** Opening LISTED RECORDS block **

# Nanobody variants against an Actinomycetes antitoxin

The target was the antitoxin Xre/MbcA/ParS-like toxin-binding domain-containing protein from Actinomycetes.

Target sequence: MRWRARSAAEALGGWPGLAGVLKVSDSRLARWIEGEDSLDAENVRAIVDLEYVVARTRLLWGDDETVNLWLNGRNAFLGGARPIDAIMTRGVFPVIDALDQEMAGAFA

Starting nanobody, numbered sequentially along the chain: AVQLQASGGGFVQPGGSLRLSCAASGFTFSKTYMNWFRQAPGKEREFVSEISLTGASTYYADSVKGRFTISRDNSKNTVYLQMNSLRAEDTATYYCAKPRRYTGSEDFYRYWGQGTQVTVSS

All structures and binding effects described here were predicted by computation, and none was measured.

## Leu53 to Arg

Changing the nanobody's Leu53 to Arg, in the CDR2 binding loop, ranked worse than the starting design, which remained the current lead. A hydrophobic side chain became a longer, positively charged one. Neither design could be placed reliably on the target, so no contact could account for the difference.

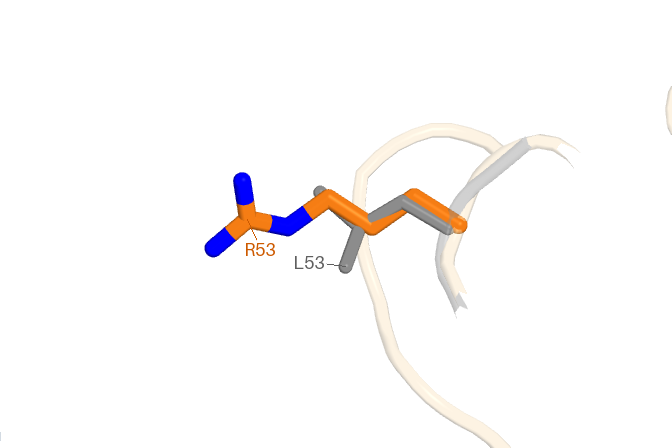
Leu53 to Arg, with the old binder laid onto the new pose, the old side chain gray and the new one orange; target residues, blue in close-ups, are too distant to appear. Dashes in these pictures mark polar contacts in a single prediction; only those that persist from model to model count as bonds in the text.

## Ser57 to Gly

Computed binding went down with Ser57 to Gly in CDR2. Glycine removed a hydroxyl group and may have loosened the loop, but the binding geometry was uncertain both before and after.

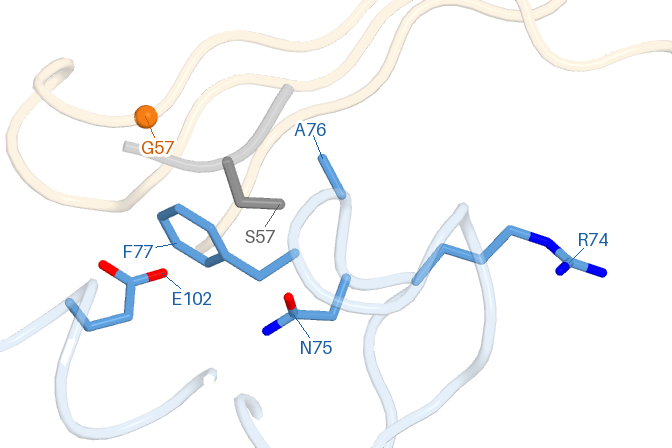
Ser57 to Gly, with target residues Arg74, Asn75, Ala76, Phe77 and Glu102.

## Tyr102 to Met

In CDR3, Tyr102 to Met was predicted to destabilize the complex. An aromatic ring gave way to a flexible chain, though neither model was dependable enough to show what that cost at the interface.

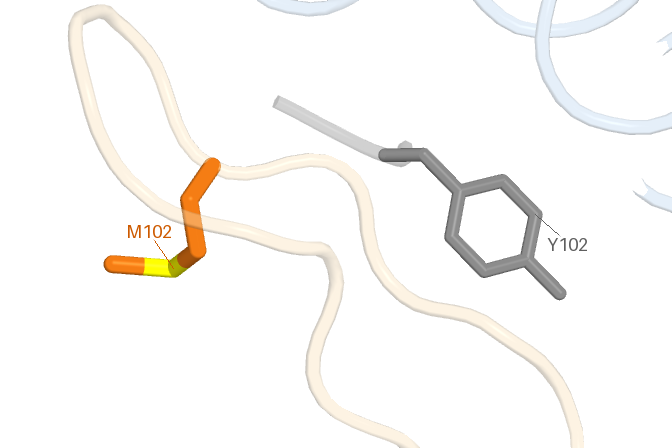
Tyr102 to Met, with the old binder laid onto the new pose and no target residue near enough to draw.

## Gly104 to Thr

** Closing LISTED RECORDS block **

--- EXERCISE ---
Copy out each line from the listing that contains the string "binding".

--- ANSWER SECTION ---
The target was the antitoxin Xre/MbcA/ParS-like toxin-binding domain-containing protein from Actinomycetes.
All structures and binding effects described here were predicted by computation, and none was measured.
Changing the nanobody's Leu53 to Arg, in the CDR2 binding loop, ranked worse than the starting design, which remained the current lead. A hydrophobic side chain became a longer, positively charged one. Neither design could be placed reliably on the target, so no contact could account for the difference.
Computed binding went down with Ser57 to Gly in CDR2. Glycine removed a hydroxyl group and may have loosened the loop, but the binding geometry was uncertain both before and after.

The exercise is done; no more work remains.